An important design from Motivation is a revolutionary new chair, a three-wheeler that’s designed specifically for rough terrain of rural areas. Known as the Worldmade chair, it’s a first in a series of products which Motivation hopes will transform the wheelchair market in developing countries. The chair is equipped with three wheels for stability and a large front wheel for rolling easily over rough ground, and is composed of durable materials suitable for rough terrains. Worldmade wheelchairs are mass produced by a factory in eastern China, made entirely from steel for local assembly worldwide. Each user is able to customize the chair to suit their needs and size, and has a contoured pressure-relieving cushion that can be cut to size. The chair’s design and use of common materials and parts means that it’s easy to repair and maintain, and its long wheelbase allows it to cross most potholed tracks and fields. Worldmade makes an attempt at maintaining local services with local organizations to establish wheelchair services. Each wheelchair user is able to be assessed by their local service. Since the launch of this revolutionary new chair for rough terrains, Worldmade plans on launching a wheelchair more suitable for urban environments, and plans to equip each chair with a pressure care cushion.

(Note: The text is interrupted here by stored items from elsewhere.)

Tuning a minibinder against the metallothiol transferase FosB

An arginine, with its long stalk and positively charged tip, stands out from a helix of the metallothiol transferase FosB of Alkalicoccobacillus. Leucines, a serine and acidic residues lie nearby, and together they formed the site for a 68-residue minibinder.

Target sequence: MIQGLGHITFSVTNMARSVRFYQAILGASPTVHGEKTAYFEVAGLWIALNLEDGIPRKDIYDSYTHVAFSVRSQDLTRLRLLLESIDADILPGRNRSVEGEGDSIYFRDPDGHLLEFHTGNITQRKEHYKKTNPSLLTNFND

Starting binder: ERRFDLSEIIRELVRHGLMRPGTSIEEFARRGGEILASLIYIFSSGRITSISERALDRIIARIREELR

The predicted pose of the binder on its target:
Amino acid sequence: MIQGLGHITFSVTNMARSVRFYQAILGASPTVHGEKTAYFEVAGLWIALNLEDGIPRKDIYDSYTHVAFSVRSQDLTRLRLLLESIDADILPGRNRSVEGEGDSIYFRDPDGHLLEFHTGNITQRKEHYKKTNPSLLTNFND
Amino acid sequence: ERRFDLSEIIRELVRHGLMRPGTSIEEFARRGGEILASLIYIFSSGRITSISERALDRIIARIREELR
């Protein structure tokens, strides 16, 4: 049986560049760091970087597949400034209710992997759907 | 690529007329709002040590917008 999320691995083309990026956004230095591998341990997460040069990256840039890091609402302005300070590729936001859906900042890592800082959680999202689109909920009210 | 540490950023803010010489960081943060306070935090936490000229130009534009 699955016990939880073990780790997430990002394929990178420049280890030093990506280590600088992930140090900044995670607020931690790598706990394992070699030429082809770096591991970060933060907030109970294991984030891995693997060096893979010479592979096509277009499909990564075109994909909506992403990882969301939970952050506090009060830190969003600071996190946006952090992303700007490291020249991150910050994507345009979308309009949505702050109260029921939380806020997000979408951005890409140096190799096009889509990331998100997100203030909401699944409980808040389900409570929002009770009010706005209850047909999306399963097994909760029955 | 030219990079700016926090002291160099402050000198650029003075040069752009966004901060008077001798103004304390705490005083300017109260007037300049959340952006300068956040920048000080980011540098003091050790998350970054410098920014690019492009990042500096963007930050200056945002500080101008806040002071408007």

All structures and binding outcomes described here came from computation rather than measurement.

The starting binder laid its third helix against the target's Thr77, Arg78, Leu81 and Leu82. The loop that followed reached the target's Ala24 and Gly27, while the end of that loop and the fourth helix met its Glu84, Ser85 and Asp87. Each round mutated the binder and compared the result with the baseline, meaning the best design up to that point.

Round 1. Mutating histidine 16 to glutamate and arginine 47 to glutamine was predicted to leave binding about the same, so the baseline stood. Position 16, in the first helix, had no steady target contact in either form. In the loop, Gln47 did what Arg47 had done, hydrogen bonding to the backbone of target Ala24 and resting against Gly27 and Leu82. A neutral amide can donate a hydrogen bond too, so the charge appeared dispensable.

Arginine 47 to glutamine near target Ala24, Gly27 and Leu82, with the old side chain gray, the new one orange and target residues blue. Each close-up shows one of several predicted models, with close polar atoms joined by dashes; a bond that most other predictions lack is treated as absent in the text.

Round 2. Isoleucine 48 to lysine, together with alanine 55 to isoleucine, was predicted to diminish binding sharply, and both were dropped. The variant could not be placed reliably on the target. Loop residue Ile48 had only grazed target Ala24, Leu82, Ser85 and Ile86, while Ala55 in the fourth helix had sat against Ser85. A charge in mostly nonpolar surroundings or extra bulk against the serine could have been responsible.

‘Fit for Life’ training courses are offered in areas such as in Sri Lanka in how to assess wheelchair users, prescribe an appropriate wheelchair and assemble the Worldmade wheelchairs. The ‘Fit for Life’ assembly and prescription training courses are designed to prepare locals and non-professionals for running a wheelchair provision service in developing countries. These services aim at enhancing the quality of life for wheelchair users by catering to individual needs and necessities before prescribing and assembling an appropriate wheelchair. These courses target skills required to successfully assess and assemble a wheelchair, and provide users with basic instructions for using the wheelchair, which users are encouraged to develop optimistic attitudes and heighten their awareness of their rights and abilities. ‘Fit for Life’ courses encourages the development of wheelchair technicians by introducing them to wheelchairs and wheelchair users, while emphasizing the importance of correctly fitted wheelchairs and teach the assembly and maintenance of the Worldmade rural wheelchair. There are now a total of 28 graduates of the ‘Fit for Life’ prescription course, and 8 from the assembly course, The first training courses were held in India, Nepal, and Sri Lanka.

The first ten wheelchair users to receive Worldmade wheelchairs were from South Africa. Townships like Capetown are rough and composed of rough dirt tracks which make it extremely difficult for wheelchair users to push along a normal wheelchair. With local thorn bushes causing punctures, testing has taken place in producing puncture proof solid tires. Since the introduction of the Worldmade chair, many of the wheelchair users have experienced a significant improvement in posture and ease of mobility. The Worldmade wheelchair was specifically designed to suit people who have a range of disabilities: spinal cord injury, amputation, and polio being the most common. The Worldmade wheelchair is specifically geared towards organizations such as hospitals, NGOs and INGOs where the establishment of a wheelchair provision is greatly needed.